Proteomics Sandbox app on UCloud

Published

April 11, 2025

Section Overview

🕰 Time Estimation: 20 minutes

💬 Learning Objectives:

  1. Launch the Proteomics Sandbox App and become proficient in using it for proteomics data analysis.
  2. Familiarize oneself with the software tools available within the app, such as FragPipe, MaxQuant, PDV, SearchGUI, and PeptideShaker.
  3. Develop skills in utilizing the Proteomics Sandbox App’s lightweight clone feature, in order to reduce storage requirements while analyzing large datasets.

Getting started

You can access the Proteomics Sandbox Application on UCloud here.

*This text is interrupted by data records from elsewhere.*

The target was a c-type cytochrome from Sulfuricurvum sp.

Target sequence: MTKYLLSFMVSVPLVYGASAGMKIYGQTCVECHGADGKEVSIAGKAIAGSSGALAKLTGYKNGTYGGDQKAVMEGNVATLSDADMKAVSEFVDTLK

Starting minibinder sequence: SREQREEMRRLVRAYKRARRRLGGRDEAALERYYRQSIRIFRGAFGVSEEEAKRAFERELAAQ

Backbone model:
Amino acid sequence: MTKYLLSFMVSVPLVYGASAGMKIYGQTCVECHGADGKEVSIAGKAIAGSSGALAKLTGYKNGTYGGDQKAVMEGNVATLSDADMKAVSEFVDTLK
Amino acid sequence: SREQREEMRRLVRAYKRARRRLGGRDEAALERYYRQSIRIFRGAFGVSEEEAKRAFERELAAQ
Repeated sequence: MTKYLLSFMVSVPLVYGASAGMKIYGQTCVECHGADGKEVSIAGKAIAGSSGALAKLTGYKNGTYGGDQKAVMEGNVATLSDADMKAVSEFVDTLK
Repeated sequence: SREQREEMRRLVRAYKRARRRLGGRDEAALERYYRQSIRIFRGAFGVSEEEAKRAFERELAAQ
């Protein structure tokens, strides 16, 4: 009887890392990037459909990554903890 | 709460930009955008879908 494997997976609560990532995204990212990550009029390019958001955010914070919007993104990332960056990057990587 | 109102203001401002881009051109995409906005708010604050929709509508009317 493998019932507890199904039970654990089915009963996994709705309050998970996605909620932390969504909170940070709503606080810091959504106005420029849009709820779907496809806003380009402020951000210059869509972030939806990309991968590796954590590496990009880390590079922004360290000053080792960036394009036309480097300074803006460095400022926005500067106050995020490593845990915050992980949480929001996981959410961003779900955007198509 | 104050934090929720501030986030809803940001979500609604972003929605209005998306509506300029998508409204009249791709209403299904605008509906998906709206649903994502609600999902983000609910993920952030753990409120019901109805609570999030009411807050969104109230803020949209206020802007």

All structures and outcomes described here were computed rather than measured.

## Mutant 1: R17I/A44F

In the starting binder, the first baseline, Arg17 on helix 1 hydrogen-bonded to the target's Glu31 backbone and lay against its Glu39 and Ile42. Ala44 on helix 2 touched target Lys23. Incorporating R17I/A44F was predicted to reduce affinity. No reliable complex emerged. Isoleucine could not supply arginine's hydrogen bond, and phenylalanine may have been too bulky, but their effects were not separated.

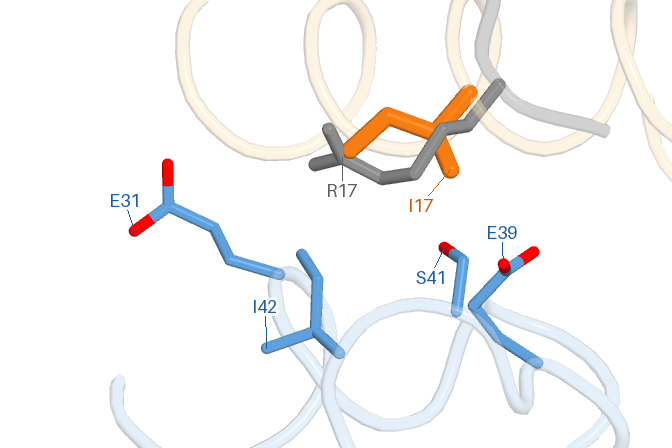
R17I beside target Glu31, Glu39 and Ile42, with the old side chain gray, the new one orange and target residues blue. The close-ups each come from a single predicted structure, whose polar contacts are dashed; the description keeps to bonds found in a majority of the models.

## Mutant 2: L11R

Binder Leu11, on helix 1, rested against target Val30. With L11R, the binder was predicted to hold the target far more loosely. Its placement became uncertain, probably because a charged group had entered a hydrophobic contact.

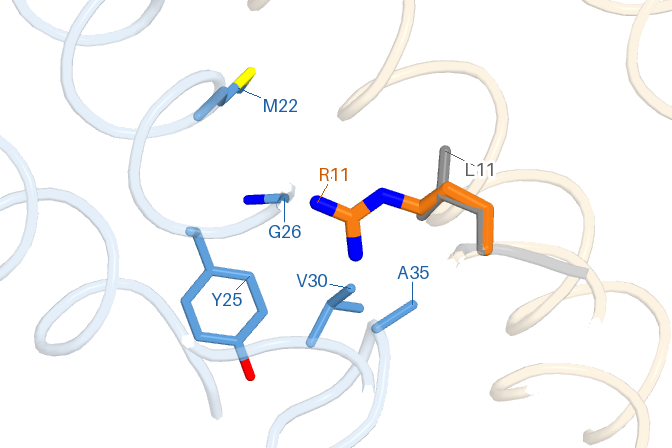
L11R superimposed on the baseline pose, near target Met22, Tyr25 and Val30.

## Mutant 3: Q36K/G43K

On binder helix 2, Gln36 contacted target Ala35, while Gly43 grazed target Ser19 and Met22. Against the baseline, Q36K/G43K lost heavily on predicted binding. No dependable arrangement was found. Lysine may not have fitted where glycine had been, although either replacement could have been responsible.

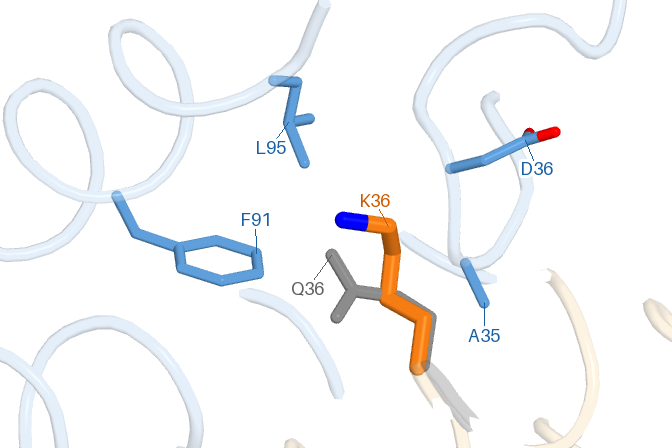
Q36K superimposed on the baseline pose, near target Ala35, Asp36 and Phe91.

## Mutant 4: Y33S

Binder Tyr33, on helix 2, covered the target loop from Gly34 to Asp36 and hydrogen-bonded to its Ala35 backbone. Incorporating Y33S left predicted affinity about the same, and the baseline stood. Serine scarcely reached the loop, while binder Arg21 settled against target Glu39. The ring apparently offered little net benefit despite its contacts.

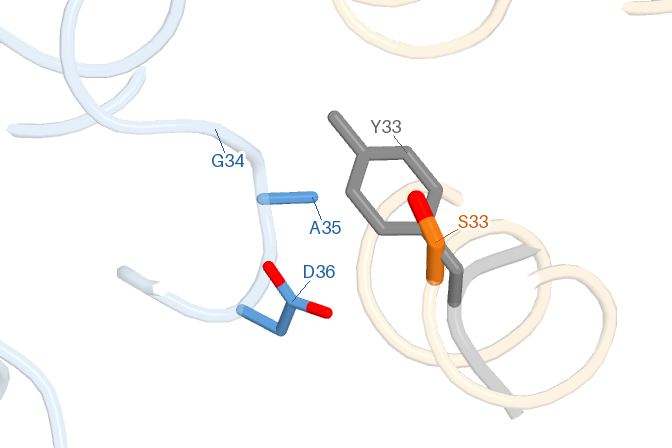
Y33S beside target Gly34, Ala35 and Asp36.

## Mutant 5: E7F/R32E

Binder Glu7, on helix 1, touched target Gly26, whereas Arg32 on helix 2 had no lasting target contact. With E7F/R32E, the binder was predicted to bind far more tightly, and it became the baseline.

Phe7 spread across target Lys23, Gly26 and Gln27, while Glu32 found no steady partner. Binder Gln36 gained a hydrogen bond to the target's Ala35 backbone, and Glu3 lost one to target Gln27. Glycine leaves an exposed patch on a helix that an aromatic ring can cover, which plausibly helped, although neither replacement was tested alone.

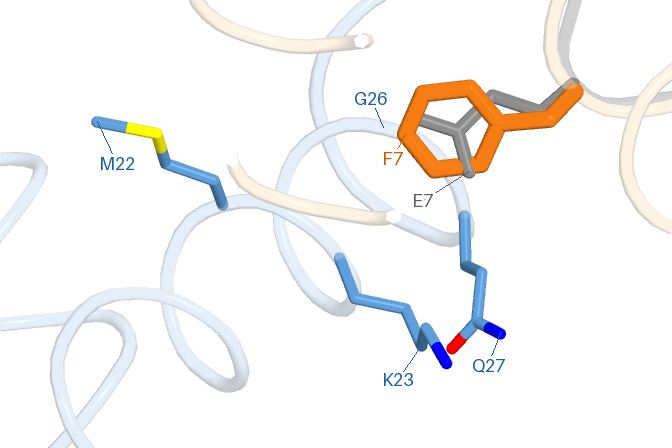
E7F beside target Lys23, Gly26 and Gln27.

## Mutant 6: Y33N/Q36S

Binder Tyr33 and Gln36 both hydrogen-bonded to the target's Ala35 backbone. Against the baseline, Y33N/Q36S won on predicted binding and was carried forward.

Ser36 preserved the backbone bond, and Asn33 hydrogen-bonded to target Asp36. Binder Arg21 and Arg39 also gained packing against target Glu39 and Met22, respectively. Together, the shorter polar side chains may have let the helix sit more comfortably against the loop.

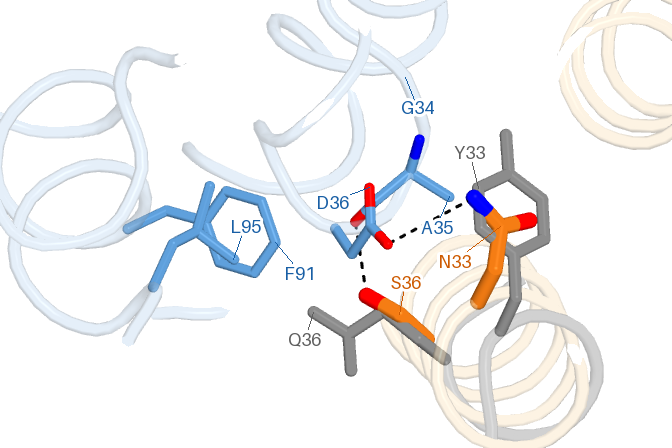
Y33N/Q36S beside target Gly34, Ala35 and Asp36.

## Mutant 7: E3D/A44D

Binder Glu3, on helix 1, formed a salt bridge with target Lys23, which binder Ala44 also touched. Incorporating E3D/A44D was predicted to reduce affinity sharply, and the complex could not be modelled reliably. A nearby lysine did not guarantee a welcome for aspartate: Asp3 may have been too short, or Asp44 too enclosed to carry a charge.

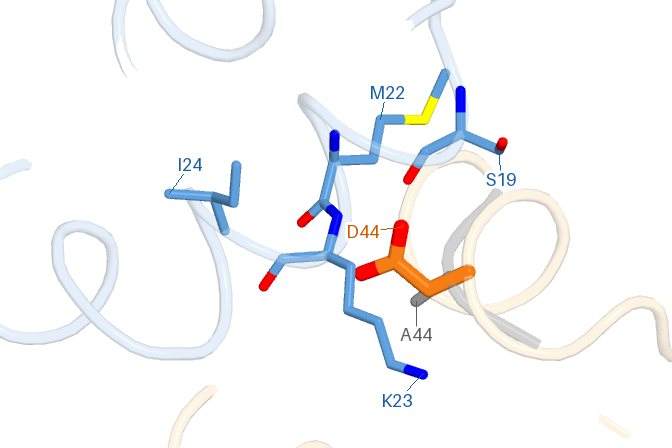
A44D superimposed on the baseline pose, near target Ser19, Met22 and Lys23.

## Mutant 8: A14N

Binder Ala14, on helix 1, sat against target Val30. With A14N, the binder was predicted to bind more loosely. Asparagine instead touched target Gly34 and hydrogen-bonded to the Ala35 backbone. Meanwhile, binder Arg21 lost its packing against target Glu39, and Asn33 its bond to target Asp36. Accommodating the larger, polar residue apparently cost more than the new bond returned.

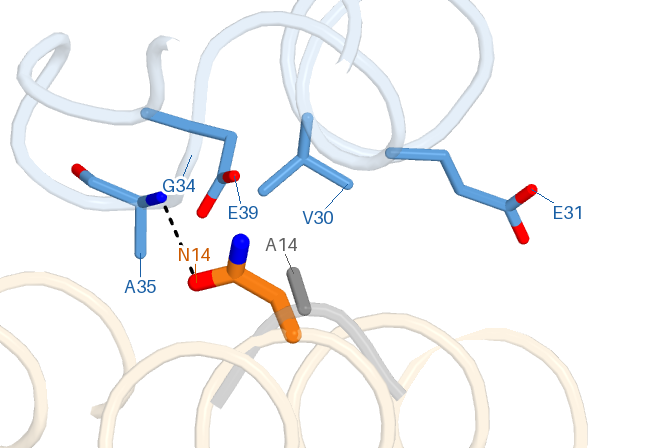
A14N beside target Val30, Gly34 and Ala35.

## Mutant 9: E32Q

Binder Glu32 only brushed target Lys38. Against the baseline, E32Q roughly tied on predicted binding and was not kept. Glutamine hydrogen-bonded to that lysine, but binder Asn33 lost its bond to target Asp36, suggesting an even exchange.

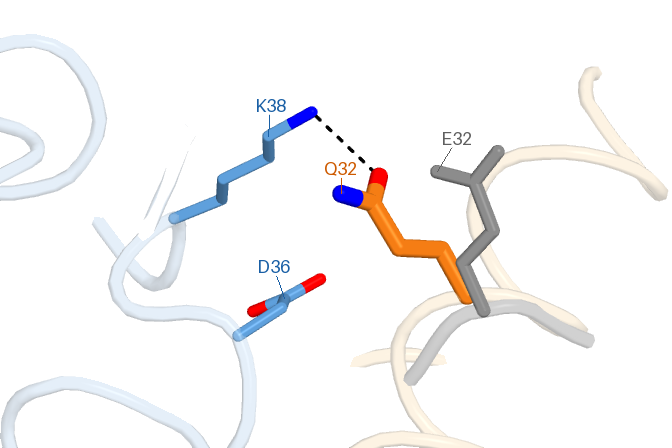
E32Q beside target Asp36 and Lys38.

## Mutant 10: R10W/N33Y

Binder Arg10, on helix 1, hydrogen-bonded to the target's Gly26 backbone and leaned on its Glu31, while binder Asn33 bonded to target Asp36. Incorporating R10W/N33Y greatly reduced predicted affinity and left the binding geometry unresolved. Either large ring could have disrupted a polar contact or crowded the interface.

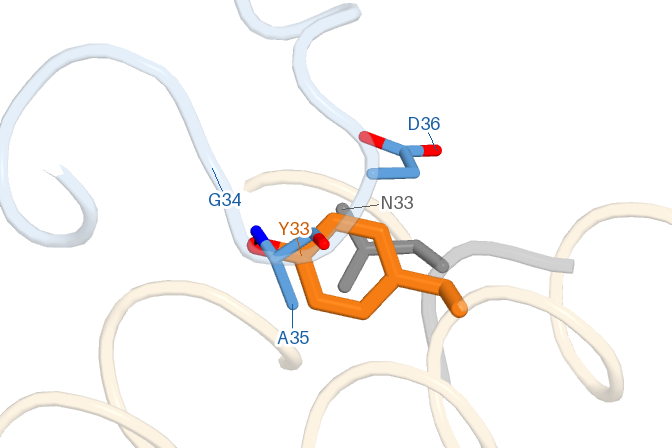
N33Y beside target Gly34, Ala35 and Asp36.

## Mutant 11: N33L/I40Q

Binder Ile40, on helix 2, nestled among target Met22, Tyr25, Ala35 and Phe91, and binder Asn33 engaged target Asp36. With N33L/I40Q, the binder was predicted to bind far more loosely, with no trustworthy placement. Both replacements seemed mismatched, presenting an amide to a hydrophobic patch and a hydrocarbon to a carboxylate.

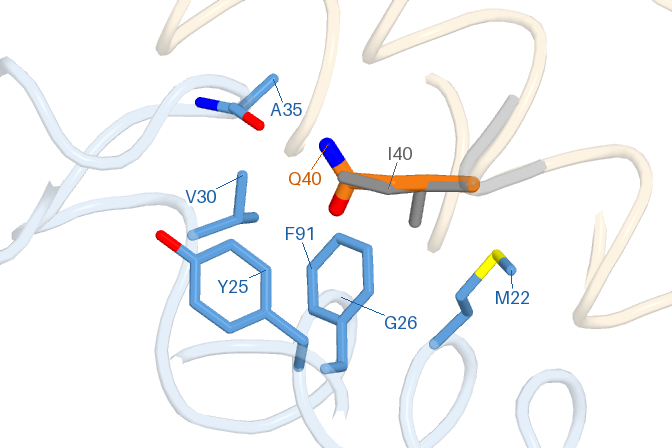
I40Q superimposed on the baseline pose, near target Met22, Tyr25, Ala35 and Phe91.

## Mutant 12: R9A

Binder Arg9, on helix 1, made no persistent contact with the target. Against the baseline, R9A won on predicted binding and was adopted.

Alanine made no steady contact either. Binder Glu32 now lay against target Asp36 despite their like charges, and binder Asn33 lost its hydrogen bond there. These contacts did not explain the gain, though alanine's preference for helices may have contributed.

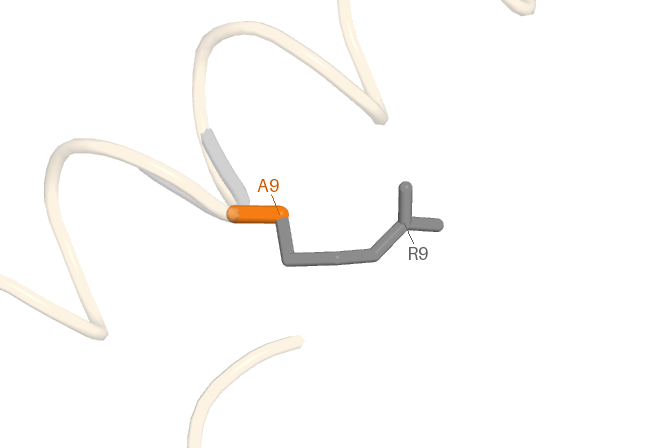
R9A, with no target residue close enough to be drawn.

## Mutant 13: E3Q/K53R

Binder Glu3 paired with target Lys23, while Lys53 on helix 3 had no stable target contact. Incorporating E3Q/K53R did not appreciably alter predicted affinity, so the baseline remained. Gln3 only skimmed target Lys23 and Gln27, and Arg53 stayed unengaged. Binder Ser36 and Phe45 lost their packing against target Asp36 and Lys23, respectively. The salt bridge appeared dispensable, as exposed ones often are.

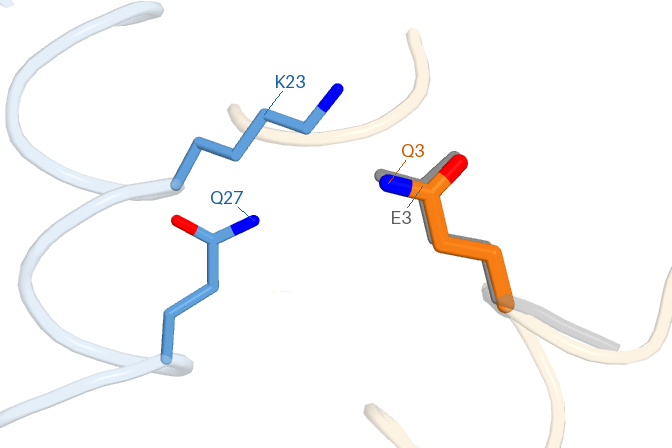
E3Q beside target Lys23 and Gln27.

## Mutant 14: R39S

In UCloud, the settings should look like this:

Before submitting the job, it is highly recommended to create a personal folder to securely store both your data and the results. Follow the step-by-step guide below for an effortless setup:

  1. First, click on the vibrant blue Add folder button.
  2. Next, select the exact directory you wish to mount, as illustrated below:

Upon clicking, a window similar to the one below will appear. Here, you have the option to either create a specific folder within a particular drive in the workspace you’ve chosen or simply select the entire drive itself. In this example, the drive is labeled as Home and the workspace is My workspace.

Important warning
  1. When working with the Proteomics Sandbox application, it is crucial to ensure that all your work is saved in the designated /work directory. Failure to do so may result in permanent loss of your work when the session ends or expires.
  2. It is imperative to keep track of the time allocated for your UCloud job. Upon expiry, the session will terminate automatically, resulting in loss of unsaved work. It is possible to extend the number of hours for your session after it has commenced.

Wait until your application is started, then click “Open Interface” and enjoy!

Software

The software available in the Proteomics Sandbox includes FragPipe, MaxQuant, PDV, SearchGUI, ThermoRawFileParser, PeptideShaker, MZmine 3, DIA-NN, and VMD. These software tools provide automated peptide and protein identification and quantification, comprehensive proteomics data analysis, visualization tools for spectral matches, a user-friendly interface for performing peptide searches, and a tool for visualizing and analyzing peptide search results. An overview table with a short description of each software tool is listed below for reference.

Software Description
FragPipe Automated peptide and protein identification and quantification using the MSFragger search engine. Supports the identification of arbitrary PTMs. Includes additional tools for post-processing and visualization of search results.
MaxQuant Comprehensive software suite for proteomics data analysis. Includes protein and peptide identification, quantification, and visualization of spectral matches. Features an advanced search engine; only the command-line tool is available on Linux as the GUI is incompatible.
PDV Visualization tool for spectral matches, particularly those obtained from MSFragger searches. Allows users to inspect and evaluate the quality of the matches. Supports annotation and customization of plots.
SearchGUI User-friendly interface for performing peptide searches using multiple search engines (e.g., MSFragger, X!Tandem, OMSSA). Supports a wide range of search options and post-processing features.
ThermoRawFileParser A tool for converting Thermo Scientific RAW files to an open format mzML file that can be read by other proteomics software. Includes options for filtering, peak picking, and data conversion.
PeptideShaker Tool for visualizing and analyzing the results of peptide searches performed with SearchGUI. Includes features for filtering, annotation, and visualization of results. Supports integration with other proteomics databases and software.
MZmine 3 Open-source software for LC-MS data processing, MZmine 3 is a complete redesign of the original MZmine toolbox. It offers a flexible, user-friendly platform with modules for the full LC-MS data analysis workflow.
DIA-NN DIA-NN is a universal tool for DIA proteomics data. It features robust algorithms for reliable, large-scale experiments, emphasizing ease of use, reproducibility, and high throughput, processing up to 1000 runs per hour.
VMD Visual Molecular Dynamics (VMD) is a molecular visualization program for displaying, animating, and analyzing large biomolecular systems using 3D graphics and built-in scripting. Supports various molecular dynamics simulations and bioinformatics analyses.